──────── EXERCISE INPUTS
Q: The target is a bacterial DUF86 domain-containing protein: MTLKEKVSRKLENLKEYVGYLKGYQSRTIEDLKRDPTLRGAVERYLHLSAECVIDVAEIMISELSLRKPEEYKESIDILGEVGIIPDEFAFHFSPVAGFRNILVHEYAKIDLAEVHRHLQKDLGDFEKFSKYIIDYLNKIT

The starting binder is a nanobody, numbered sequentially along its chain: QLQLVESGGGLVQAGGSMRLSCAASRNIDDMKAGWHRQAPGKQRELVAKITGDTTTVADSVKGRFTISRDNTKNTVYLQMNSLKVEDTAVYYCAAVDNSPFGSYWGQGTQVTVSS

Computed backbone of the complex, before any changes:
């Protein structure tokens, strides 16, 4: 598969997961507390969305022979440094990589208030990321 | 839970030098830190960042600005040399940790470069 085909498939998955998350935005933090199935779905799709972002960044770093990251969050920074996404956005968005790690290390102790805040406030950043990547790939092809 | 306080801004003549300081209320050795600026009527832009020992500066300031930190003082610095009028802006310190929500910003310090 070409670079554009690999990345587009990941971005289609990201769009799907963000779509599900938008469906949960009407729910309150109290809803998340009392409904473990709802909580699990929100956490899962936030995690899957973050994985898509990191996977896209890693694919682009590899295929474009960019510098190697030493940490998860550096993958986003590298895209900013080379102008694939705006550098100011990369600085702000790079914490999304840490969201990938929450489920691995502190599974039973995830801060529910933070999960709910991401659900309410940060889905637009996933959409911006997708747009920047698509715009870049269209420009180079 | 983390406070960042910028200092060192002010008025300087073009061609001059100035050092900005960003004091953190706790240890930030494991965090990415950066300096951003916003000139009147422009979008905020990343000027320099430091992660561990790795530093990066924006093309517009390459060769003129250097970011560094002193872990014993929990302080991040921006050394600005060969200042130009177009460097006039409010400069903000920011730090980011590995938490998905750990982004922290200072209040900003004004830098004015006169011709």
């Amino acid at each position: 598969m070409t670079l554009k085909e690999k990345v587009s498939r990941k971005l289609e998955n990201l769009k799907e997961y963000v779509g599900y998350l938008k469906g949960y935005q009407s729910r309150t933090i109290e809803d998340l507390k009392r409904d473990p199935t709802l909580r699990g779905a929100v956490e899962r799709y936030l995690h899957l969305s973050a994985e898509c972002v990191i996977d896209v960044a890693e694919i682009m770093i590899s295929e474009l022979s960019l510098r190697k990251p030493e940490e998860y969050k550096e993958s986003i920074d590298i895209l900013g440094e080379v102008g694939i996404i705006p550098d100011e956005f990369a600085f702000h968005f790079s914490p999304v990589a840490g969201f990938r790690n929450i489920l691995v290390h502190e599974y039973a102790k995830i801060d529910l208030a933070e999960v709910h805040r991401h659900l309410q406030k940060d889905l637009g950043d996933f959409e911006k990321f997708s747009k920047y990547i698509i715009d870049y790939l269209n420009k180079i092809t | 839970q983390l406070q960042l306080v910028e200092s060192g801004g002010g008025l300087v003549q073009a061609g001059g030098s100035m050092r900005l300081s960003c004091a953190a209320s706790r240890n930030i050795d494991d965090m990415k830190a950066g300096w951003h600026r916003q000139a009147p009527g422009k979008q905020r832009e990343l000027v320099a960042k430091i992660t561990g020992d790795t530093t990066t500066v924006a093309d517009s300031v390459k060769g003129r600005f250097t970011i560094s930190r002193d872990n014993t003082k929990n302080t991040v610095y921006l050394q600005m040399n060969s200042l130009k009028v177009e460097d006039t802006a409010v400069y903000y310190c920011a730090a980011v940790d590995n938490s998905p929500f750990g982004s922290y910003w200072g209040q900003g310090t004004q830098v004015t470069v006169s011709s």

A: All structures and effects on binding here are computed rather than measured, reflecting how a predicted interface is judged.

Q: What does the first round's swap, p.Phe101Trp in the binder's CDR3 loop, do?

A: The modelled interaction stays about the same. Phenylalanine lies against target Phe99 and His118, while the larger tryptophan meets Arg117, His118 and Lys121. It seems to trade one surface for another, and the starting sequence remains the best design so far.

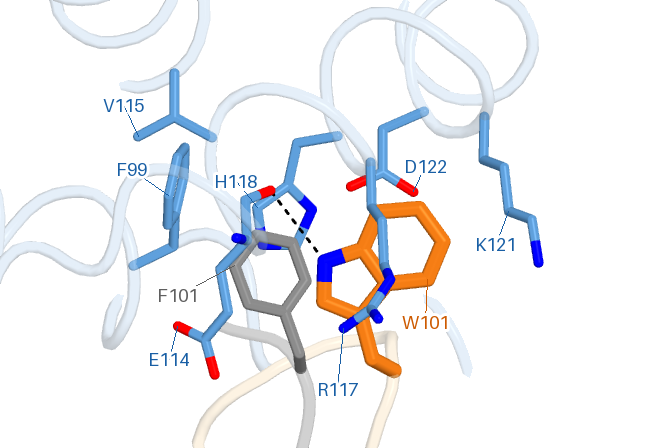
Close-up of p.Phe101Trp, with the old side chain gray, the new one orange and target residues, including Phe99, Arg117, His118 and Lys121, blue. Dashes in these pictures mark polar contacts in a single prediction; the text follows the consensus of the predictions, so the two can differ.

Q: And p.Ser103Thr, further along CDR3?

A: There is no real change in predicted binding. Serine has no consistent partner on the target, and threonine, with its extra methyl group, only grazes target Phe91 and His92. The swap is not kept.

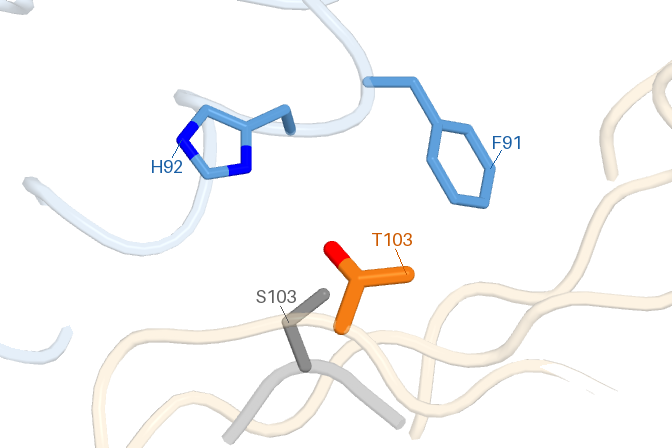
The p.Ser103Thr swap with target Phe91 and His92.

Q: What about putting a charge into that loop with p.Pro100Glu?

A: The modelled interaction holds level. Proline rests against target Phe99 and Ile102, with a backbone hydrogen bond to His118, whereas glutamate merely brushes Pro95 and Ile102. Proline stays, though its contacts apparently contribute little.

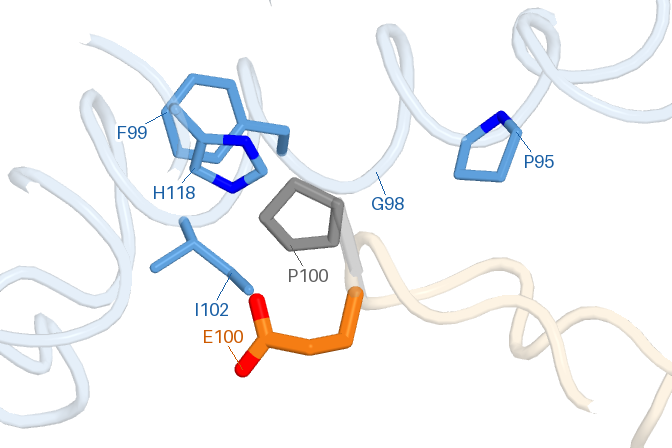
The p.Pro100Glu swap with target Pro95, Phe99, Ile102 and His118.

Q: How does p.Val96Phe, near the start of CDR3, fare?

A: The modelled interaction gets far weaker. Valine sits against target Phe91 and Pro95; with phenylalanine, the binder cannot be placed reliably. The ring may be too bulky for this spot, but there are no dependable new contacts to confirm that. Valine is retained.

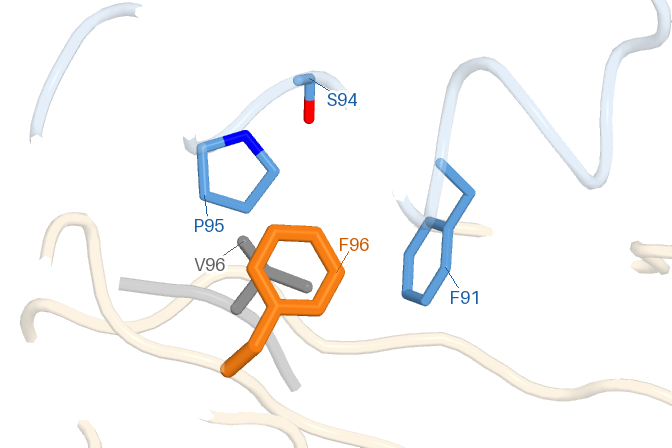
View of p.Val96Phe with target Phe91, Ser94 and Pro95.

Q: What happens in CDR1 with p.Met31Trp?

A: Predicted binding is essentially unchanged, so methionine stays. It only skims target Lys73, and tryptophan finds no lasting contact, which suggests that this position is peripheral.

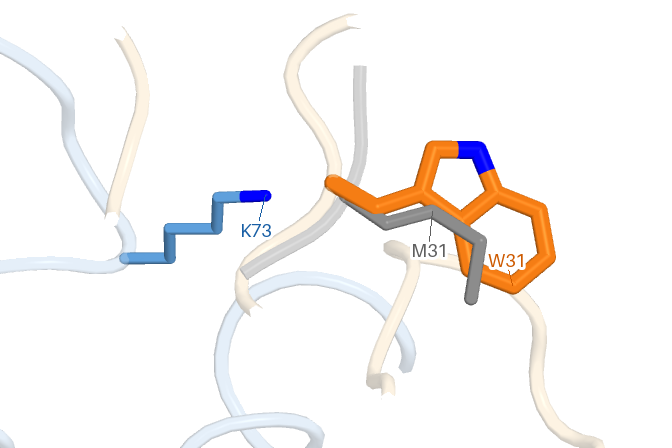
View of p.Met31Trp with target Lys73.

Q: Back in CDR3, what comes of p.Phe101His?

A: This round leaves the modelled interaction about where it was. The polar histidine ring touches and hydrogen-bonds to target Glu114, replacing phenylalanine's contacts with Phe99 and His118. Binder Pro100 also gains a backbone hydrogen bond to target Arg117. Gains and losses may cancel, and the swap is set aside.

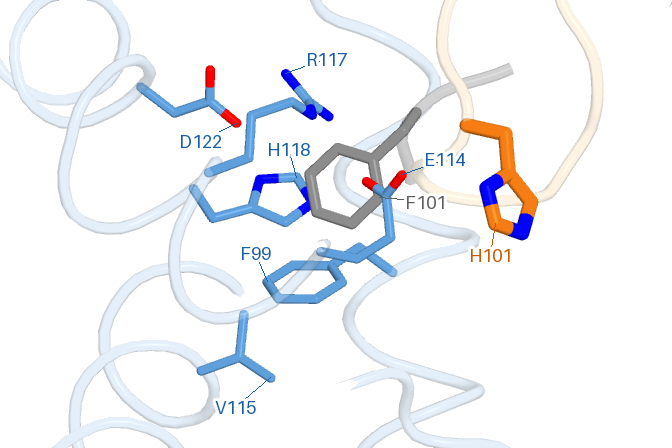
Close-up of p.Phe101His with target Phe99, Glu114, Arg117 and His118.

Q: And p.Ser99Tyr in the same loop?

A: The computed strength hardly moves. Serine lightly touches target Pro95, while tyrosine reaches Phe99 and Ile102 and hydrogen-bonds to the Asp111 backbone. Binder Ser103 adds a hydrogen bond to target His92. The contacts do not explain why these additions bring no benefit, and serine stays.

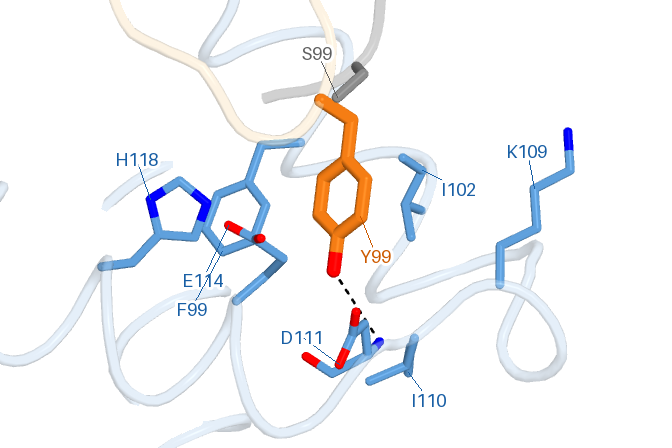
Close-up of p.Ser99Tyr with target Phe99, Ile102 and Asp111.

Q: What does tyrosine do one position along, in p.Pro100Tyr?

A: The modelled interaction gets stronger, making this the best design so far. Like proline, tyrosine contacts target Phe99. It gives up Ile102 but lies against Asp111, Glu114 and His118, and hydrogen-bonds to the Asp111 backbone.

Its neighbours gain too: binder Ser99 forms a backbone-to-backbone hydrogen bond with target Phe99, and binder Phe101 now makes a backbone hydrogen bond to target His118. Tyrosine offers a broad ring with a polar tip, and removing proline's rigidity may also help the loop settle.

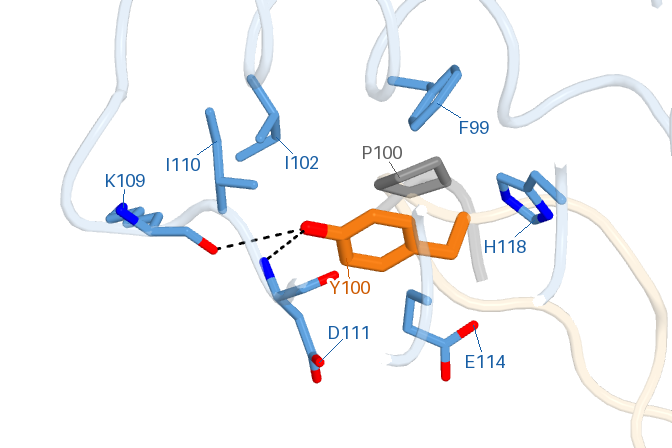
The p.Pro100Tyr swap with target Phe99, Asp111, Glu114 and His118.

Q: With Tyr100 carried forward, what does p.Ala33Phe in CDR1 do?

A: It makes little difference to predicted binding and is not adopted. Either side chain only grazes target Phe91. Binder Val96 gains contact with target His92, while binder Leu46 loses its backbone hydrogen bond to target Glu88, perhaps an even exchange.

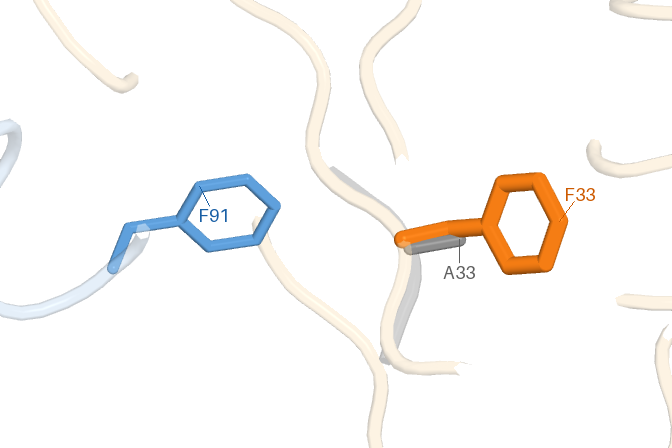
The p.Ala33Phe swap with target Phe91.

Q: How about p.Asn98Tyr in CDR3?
────────────────
Without including any picture, output all the material exactly as it appears.

> **OUTPUT FOR THIS EXERCISE**:
Q: The target is a bacterial DUF86 domain-containing protein: MTLKEKVSRKLENLKEYVGYLKGYQSRTIEDLKRDPTLRGAVERYLHLSAECVIDVAEIMISELSLRKPEEYKESIDILGEVGIIPDEFAFHFSPVAGFRNILVHEYAKIDLAEVHRHLQKDLGDFEKFSKYIIDYLNKIT

The starting binder is a nanobody, numbered sequentially along its chain: QLQLVESGGGLVQAGGSMRLSCAASRNIDDMKAGWHRQAPGKQRELVAKITGDTTTVADSVKGRFTISRDNTKNTVYLQMNSLKVEDTAVYYCAAVDNSPFGSYWGQGTQVTVSS

Computed backbone of the complex, before any changes:
């Protein structure tokens, strides 16, 4: 598969997961507390969305022979440094990589208030990321 | 839970030098830190960042600005040399940790470069 085909498939998955998350935005933090199935779905799709972002960044770093990251969050920074996404956005968005790690290390102790805040406030950043990547790939092809 | 306080801004003549300081209320050795600026009527832009020992500066300031930190003082610095009028802006310190929500910003310090 070409670079554009690999990345587009990941971005289609990201769009799907963000779509599900938008469906949960009407729910309150109290809803998340009392409904473990709802909580699990929100956490899962936030995690899957973050994985898509990191996977896209890693694919682009590899295929474009960019510098190697030493940490998860550096993958986003590298895209900013080379102008694939705006550098100011990369600085702000790079914490999304840490969201990938929450489920691995502190599974039973995830801060529910933070999960709910991401659900309410940060889905637009996933959409911006997708747009920047698509715009870049269209420009180079 | 983390406070960042910028200092060192002010008025300087073009061609001059100035050092900005960003004091953190706790240890930030494991965090990415950066300096951003916003000139009147422009979008905020990343000027320099430091992660561990790795530093990066924006093309517009390459060769003129250097970011560094002193872990014993929990302080991040921006050394600005060969200042130009177009460097006039409010400069903000920011730090980011590995938490998905750990982004922290200072209040900003004004830098004015006169011709």
């Amino acid at each position: 598969m070409t670079l554009k085909e690999k990345v587009s498939r990941k971005l289609e998955n990201l769009k799907e997961y963000v779509g599900y998350l938008k469906g949960y935005q009407s729910r309150t933090i109290e809803d998340l507390k009392r409904d473990p199935t709802l909580r699990g779905a929100v956490e899962r799709y936030l995690h899957l969305s973050a994985e898509c972002v990191i996977d896209v960044a890693e694919i682009m770093i590899s295929e474009l022979s960019l510098r190697k990251p030493e940490e998860y969050k550096e993958s986003i920074d590298i895209l900013g440094e080379v102008g694939i996404i705006p550098d100011e956005f990369a600085f702000h968005f790079s914490p999304v990589a840490g969201f990938r790690n929450i489920l691995v290390h502190e599974y039973a102790k995830i801060d529910l208030a933070e999960v709910h805040r991401h659900l309410q406030k940060d889905l637009g950043d996933f959409e911006k990321f997708s747009k920047y990547i698509i715009d870049y790939l269209n420009k180079i092809t | 839970q983390l406070q960042l306080v910028e200092s060192g801004g002010g008025l300087v003549q073009a061609g001059g030098s100035m050092r900005l300081s960003c004091a953190a209320s706790r240890n930030i050795d494991d965090m990415k830190a950066g300096w951003h600026r916003q000139a009147p009527g422009k979008q905020r832009e990343l000027v320099a960042k430091i992660t561990g020992d790795t530093t990066t500066v924006a093309d517009s300031v390459k060769g003129r600005f250097t970011i560094s930190r002193d872990n014993t003082k929990n302080t991040v610095y921006l050394q600005m040399n060969s200042l130009k009028v177009e460097d006039t802006a409010v400069y903000y310190c920011a730090a980011v940790d590995n938490s998905p929500f750990g982004s922290y910003w200072g209040q900003g310090t004004q830098v004015t470069v006169s011709s």

A: All structures and effects on binding here are computed rather than measured, reflecting how a predicted interface is judged.

Q: What does the first round's swap, p.Phe101Trp in the binder's CDR3 loop, do?

A: The modelled interaction stays about the same. Phenylalanine lies against target Phe99 and His118, while the larger tryptophan meets Arg117, His118 and Lys121. It seems to trade one surface for another, and the starting sequence remains the best design so far.

Close-up of p.Phe101Trp, with the old side chain gray, the new one orange and target residues, including Phe99, Arg117, His118 and Lys121, blue. Dashes in these pictures mark polar contacts in a single prediction; the text follows the consensus of the predictions, so the two can differ.

Q: And p.Ser103Thr, further along CDR3?

A: There is no real change in predicted binding. Serine has no consistent partner on the target, and threonine, with its extra methyl group, only grazes target Phe91 and His92. The swap is not kept.

The p.Ser103Thr swap with target Phe91 and His92.

Q: What about putting a charge into that loop with p.Pro100Glu?

A: The modelled interaction holds level. Proline rests against target Phe99 and Ile102, with a backbone hydrogen bond to His118, whereas glutamate merely brushes Pro95 and Ile102. Proline stays, though its contacts apparently contribute little.

The p.Pro100Glu swap with target Pro95, Phe99, Ile102 and His118.

Q: How does p.Val96Phe, near the start of CDR3, fare?

A: The modelled interaction gets far weaker. Valine sits against target Phe91 and Pro95; with phenylalanine, the binder cannot be placed reliably. The ring may be too bulky for this spot, but there are no dependable new contacts to confirm that. Valine is retained.

View of p.Val96Phe with target Phe91, Ser94 and Pro95.

Q: What happens in CDR1 with p.Met31Trp?

A: Predicted binding is essentially unchanged, so methionine stays. It only skims target Lys73, and tryptophan finds no lasting contact, which suggests that this position is peripheral.

View of p.Met31Trp with target Lys73.

Q: Back in CDR3, what comes of p.Phe101His?

A: This round leaves the modelled interaction about where it was. The polar histidine ring touches and hydrogen-bonds to target Glu114, replacing phenylalanine's contacts with Phe99 and His118. Binder Pro100 also gains a backbone hydrogen bond to target Arg117. Gains and losses may cancel, and the swap is set aside.

Close-up of p.Phe101His with target Phe99, Glu114, Arg117 and His118.

Q: And p.Ser99Tyr in the same loop?

A: The computed strength hardly moves. Serine lightly touches target Pro95, while tyrosine reaches Phe99 and Ile102 and hydrogen-bonds to the Asp111 backbone. Binder Ser103 adds a hydrogen bond to target His92. The contacts do not explain why these additions bring no benefit, and serine stays.

Close-up of p.Ser99Tyr with target Phe99, Ile102 and Asp111.

Q: What does tyrosine do one position along, in p.Pro100Tyr?

A: The modelled interaction gets stronger, making this the best design so far. Like proline, tyrosine contacts target Phe99. It gives up Ile102 but lies against Asp111, Glu114 and His118, and hydrogen-bonds to the Asp111 backbone.

Its neighbours gain too: binder Ser99 forms a backbone-to-backbone hydrogen bond with target Phe99, and binder Phe101 now makes a backbone hydrogen bond to target His118. Tyrosine offers a broad ring with a polar tip, and removing proline's rigidity may also help the loop settle.

The p.Pro100Tyr swap with target Phe99, Asp111, Glu114 and His118.

Q: With Tyr100 carried forward, what does p.Ala33Phe in CDR1 do?

A: It makes little difference to predicted binding and is not adopted. Either side chain only grazes target Phe91. Binder Val96 gains contact with target His92, while binder Leu46 loses its backbone hydrogen bond to target Glu88, perhaps an even exchange.

The p.Ala33Phe swap with target Phe91.

Q: How about p.Asn98Tyr in CDR3?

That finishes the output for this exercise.